- _RECORDS SUPPLIED_
Segment Open

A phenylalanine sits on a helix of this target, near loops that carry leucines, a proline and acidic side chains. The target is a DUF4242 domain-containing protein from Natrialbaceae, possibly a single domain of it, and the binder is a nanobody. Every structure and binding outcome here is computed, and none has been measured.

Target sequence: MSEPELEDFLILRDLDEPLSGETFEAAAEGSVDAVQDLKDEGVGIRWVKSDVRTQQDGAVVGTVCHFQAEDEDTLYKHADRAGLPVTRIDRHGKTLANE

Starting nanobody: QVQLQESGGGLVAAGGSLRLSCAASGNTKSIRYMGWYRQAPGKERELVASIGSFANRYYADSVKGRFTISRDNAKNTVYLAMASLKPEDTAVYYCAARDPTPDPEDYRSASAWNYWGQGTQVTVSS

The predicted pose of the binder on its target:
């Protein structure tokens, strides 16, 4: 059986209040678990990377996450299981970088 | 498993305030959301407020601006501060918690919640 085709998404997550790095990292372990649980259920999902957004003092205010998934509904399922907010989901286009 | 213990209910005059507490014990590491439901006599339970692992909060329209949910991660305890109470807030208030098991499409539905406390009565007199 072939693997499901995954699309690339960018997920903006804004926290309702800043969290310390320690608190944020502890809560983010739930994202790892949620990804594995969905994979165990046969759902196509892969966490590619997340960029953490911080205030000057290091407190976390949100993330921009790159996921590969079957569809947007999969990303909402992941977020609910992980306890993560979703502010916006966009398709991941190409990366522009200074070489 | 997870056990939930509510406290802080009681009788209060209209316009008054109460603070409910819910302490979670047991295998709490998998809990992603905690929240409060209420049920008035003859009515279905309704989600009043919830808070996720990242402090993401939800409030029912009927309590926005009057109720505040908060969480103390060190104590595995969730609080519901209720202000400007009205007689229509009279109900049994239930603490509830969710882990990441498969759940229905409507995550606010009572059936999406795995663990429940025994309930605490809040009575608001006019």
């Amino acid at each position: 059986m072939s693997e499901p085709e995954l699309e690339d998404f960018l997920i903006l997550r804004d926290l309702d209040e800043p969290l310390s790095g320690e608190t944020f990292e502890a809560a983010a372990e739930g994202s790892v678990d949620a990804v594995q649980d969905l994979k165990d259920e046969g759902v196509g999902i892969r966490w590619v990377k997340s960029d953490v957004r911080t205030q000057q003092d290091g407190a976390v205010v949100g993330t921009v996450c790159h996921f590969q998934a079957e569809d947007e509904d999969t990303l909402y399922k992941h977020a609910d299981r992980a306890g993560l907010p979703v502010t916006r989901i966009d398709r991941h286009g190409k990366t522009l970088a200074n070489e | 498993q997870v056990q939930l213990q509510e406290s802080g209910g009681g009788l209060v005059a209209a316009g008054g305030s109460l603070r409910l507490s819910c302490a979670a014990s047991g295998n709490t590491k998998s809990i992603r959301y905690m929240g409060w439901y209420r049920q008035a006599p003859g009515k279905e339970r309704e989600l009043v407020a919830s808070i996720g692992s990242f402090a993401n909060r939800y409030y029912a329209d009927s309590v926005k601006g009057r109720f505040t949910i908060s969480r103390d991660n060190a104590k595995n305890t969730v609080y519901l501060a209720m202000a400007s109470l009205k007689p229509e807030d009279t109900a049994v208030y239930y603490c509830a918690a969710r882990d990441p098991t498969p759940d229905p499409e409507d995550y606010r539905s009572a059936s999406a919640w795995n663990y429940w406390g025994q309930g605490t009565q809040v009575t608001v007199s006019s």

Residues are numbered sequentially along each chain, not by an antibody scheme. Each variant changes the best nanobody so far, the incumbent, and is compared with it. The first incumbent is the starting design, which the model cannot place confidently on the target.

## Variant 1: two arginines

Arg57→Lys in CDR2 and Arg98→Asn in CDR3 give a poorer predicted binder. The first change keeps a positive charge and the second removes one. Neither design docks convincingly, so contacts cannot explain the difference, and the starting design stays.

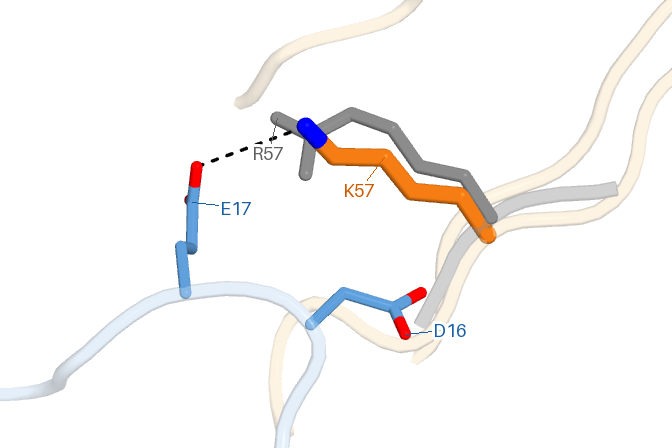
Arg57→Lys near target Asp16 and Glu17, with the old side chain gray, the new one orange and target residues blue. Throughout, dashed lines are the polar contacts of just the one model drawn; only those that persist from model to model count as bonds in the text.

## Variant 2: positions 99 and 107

Segment Closed

- _WHAT YOU NEED TO DO_
Copy out, in full, each line above that has the word "model" in it.

- _TASK ANSWER_
Residues are numbered sequentially along each chain, not by an antibody scheme. Each variant changes the best nanobody so far, the incumbent, and is compared with it. The first incumbent is the starting design, which the model cannot place confidently on the target.
Arg57→Lys near target Asp16 and Glu17, with the old side chain gray, the new one orange and target residues blue. Throughout, dashed lines are the polar contacts of just the one model drawn; only those that persist from model to model count as bonds in the text.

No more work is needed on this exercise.